PROBLEM STATEMENT
All entries below must be written out verbatim, and the images must be dropped.

Items listed in a dataset
▬▬▬
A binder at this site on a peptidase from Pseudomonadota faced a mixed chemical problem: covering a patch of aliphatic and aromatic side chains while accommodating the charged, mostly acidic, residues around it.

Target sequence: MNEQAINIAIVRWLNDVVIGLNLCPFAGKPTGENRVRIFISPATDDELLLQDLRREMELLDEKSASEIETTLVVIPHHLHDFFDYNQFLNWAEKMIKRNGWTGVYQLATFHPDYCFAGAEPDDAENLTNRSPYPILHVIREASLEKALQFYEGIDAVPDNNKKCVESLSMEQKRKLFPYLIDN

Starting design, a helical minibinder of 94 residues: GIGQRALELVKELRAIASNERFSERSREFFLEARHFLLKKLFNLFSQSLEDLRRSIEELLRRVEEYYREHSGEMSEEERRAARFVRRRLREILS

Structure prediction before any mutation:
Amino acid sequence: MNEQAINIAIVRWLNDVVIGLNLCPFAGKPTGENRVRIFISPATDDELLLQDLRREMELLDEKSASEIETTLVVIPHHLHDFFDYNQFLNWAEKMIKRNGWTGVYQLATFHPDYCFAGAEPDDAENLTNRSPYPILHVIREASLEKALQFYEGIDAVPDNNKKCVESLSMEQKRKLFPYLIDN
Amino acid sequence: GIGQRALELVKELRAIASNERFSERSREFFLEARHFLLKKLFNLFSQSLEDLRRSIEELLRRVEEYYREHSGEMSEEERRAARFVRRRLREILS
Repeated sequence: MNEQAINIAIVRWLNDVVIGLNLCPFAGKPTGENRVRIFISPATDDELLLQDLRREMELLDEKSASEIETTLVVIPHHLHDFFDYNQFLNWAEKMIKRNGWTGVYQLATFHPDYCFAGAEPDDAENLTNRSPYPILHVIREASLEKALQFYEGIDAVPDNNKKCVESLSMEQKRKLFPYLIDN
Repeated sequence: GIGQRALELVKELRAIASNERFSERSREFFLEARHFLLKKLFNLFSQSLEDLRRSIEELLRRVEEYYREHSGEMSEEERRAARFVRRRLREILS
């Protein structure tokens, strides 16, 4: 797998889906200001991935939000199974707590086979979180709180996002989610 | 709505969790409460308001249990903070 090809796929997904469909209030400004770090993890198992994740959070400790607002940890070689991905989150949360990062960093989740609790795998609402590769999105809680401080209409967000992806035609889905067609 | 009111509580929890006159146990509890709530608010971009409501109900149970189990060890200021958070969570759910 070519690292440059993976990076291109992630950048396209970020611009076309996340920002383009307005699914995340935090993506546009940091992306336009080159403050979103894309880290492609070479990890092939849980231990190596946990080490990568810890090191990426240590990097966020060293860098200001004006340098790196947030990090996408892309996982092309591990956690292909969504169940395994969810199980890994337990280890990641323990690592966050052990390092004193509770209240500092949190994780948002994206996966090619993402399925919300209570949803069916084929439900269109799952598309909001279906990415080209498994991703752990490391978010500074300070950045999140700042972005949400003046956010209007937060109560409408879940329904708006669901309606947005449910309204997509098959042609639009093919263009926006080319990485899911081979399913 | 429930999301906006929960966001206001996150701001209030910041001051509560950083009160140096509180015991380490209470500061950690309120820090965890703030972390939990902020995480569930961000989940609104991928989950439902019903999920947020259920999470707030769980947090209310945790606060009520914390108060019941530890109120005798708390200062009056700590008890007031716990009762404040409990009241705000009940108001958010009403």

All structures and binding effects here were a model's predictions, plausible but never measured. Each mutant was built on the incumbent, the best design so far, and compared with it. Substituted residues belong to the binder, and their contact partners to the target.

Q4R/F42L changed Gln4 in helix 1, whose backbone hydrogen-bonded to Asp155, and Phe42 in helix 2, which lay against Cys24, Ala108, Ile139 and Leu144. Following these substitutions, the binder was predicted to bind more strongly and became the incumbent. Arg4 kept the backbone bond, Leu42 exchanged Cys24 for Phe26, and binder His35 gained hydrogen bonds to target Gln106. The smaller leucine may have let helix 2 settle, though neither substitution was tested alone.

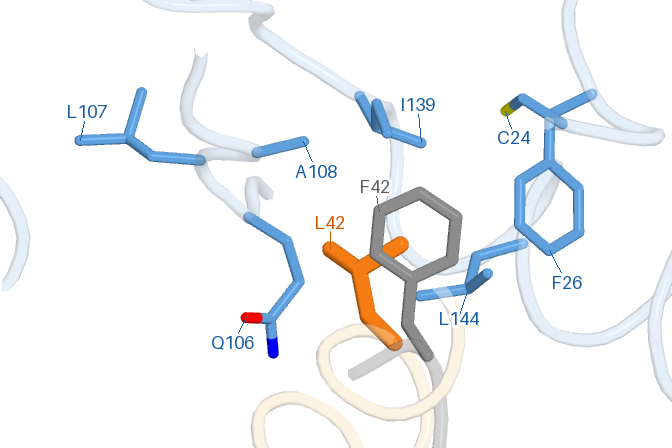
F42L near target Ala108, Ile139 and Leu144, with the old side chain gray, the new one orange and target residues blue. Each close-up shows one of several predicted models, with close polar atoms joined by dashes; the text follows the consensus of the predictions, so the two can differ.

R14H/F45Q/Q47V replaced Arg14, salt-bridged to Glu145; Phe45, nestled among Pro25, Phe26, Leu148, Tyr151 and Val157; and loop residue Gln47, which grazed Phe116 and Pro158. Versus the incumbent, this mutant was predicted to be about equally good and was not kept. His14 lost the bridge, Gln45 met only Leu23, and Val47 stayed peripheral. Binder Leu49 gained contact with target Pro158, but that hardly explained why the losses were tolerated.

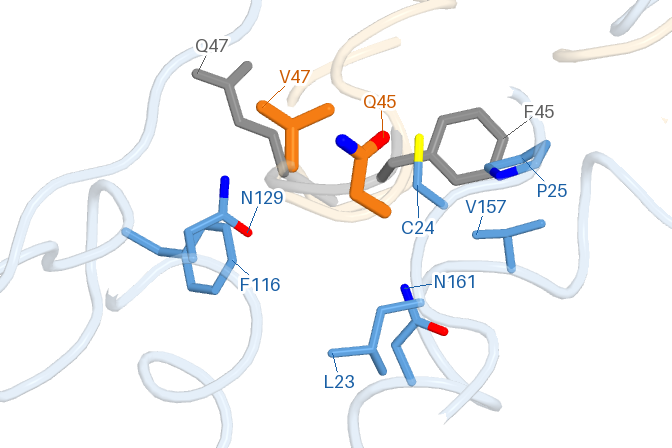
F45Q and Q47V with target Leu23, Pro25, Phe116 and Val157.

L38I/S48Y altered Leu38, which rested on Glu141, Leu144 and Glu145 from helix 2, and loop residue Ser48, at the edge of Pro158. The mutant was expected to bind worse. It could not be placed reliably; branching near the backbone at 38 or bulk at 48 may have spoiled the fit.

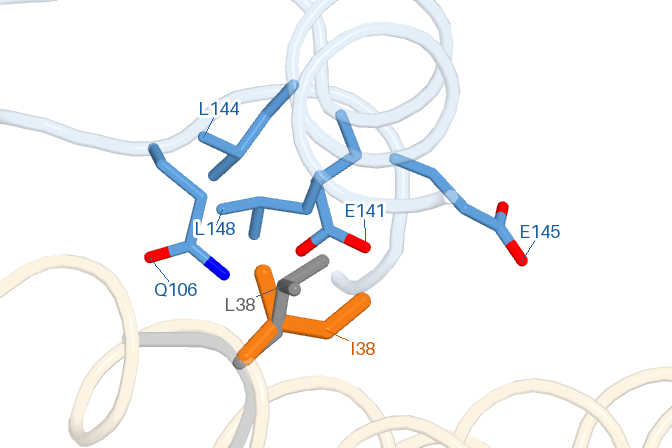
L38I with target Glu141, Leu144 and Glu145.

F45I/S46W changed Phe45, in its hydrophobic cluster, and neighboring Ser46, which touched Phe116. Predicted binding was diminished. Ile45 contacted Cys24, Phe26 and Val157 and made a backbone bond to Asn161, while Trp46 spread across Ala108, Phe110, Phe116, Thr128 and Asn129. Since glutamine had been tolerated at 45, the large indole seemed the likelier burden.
▬▬▬
TASK SOLUTION
A binder at this site on a peptidase from Pseudomonadota faced a mixed chemical problem: covering a patch of aliphatic and aromatic side chains while accommodating the charged, mostly acidic, residues around it.

Target sequence: MNEQAINIAIVRWLNDVVIGLNLCPFAGKPTGENRVRIFISPATDDELLLQDLRREMELLDEKSASEIETTLVVIPHHLHDFFDYNQFLNWAEKMIKRNGWTGVYQLATFHPDYCFAGAEPDDAENLTNRSPYPILHVIREASLEKALQFYEGIDAVPDNNKKCVESLSMEQKRKLFPYLIDN

Starting design, a helical minibinder of 94 residues: GIGQRALELVKELRAIASNERFSERSREFFLEARHFLLKKLFNLFSQSLEDLRRSIEELLRRVEEYYREHSGEMSEEERRAARFVRRRLREILS

Structure prediction before any mutation:
Amino acid sequence: MNEQAINIAIVRWLNDVVIGLNLCPFAGKPTGENRVRIFISPATDDELLLQDLRREMELLDEKSASEIETTLVVIPHHLHDFFDYNQFLNWAEKMIKRNGWTGVYQLATFHPDYCFAGAEPDDAENLTNRSPYPILHVIREASLEKALQFYEGIDAVPDNNKKCVESLSMEQKRKLFPYLIDN
Amino acid sequence: GIGQRALELVKELRAIASNERFSERSREFFLEARHFLLKKLFNLFSQSLEDLRRSIEELLRRVEEYYREHSGEMSEEERRAARFVRRRLREILS
Repeated sequence: MNEQAINIAIVRWLNDVVIGLNLCPFAGKPTGENRVRIFISPATDDELLLQDLRREMELLDEKSASEIETTLVVIPHHLHDFFDYNQFLNWAEKMIKRNGWTGVYQLATFHPDYCFAGAEPDDAENLTNRSPYPILHVIREASLEKALQFYEGIDAVPDNNKKCVESLSMEQKRKLFPYLIDN
Repeated sequence: GIGQRALELVKELRAIASNERFSERSREFFLEARHFLLKKLFNLFSQSLEDLRRSIEELLRRVEEYYREHSGEMSEEERRAARFVRRRLREILS
């Protein structure tokens, strides 16, 4: 797998889906200001991935939000199974707590086979979180709180996002989610 | 709505969790409460308001249990903070 090809796929997904469909209030400004770090993890198992994740959070400790607002940890070689991905989150949360990062960093989740609790795998609402590769999105809680401080209409967000992806035609889905067609 | 009111509580929890006159146990509890709530608010971009409501109900149970189990060890200021958070969570759910 070519690292440059993976990076291109992630950048396209970020611009076309996340920002383009307005699914995340935090993506546009940091992306336009080159403050979103894309880290492609070479990890092939849980231990190596946990080490990568810890090191990426240590990097966020060293860098200001004006340098790196947030990090996408892309996982092309591990956690292909969504169940395994969810199980890994337990280890990641323990690592966050052990390092004193509770209240500092949190994780948002994206996966090619993402399925919300209570949803069916084929439900269109799952598309909001279906990415080209498994991703752990490391978010500074300070950045999140700042972005949400003046956010209007937060109560409408879940329904708006669901309606947005449910309204997509098959042609639009093919263009926006080319990485899911081979399913 | 429930999301906006929960966001206001996150701001209030910041001051509560950083009160140096509180015991380490209470500061950690309120820090965890703030972390939990902020995480569930961000989940609104991928989950439902019903999920947020259920999470707030769980947090209310945790606060009520914390108060019941530890109120005798708390200062009056700590008890007031716990009762404040409990009241705000009940108001958010009403």

All structures and binding effects here were a model's predictions, plausible but never measured. Each mutant was built on the incumbent, the best design so far, and compared with it. Substituted residues belong to the binder, and their contact partners to the target.

Q4R/F42L changed Gln4 in helix 1, whose backbone hydrogen-bonded to Asp155, and Phe42 in helix 2, which lay against Cys24, Ala108, Ile139 and Leu144. Following these substitutions, the binder was predicted to bind more strongly and became the incumbent. Arg4 kept the backbone bond, Leu42 exchanged Cys24 for Phe26, and binder His35 gained hydrogen bonds to target Gln106. The smaller leucine may have let helix 2 settle, though neither substitution was tested alone.

F42L near target Ala108, Ile139 and Leu144, with the old side chain gray, the new one orange and target residues blue. Each close-up shows one of several predicted models, with close polar atoms joined by dashes; the text follows the consensus of the predictions, so the two can differ.

R14H/F45Q/Q47V replaced Arg14, salt-bridged to Glu145; Phe45, nestled among Pro25, Phe26, Leu148, Tyr151 and Val157; and loop residue Gln47, which grazed Phe116 and Pro158. Versus the incumbent, this mutant was predicted to be about equally good and was not kept. His14 lost the bridge, Gln45 met only Leu23, and Val47 stayed peripheral. Binder Leu49 gained contact with target Pro158, but that hardly explained why the losses were tolerated.

F45Q and Q47V with target Leu23, Pro25, Phe116 and Val157.

L38I/S48Y altered Leu38, which rested on Glu141, Leu144 and Glu145 from helix 2, and loop residue Ser48, at the edge of Pro158. The mutant was expected to bind worse. It could not be placed reliably; branching near the backbone at 38 or bulk at 48 may have spoiled the fit.

L38I with target Glu141, Leu144 and Glu145.

F45I/S46W changed Phe45, in its hydrophobic cluster, and neighboring Ser46, which touched Phe116. Predicted binding was diminished. Ile45 contacted Cys24, Phe26 and Val157 and made a backbone bond to Asn161, while Trp46 spread across Ala108, Phe110, Phe116, Thr128 and Asn129. Since glutamine had been tolerated at 45, the large indole seemed the likelier burden.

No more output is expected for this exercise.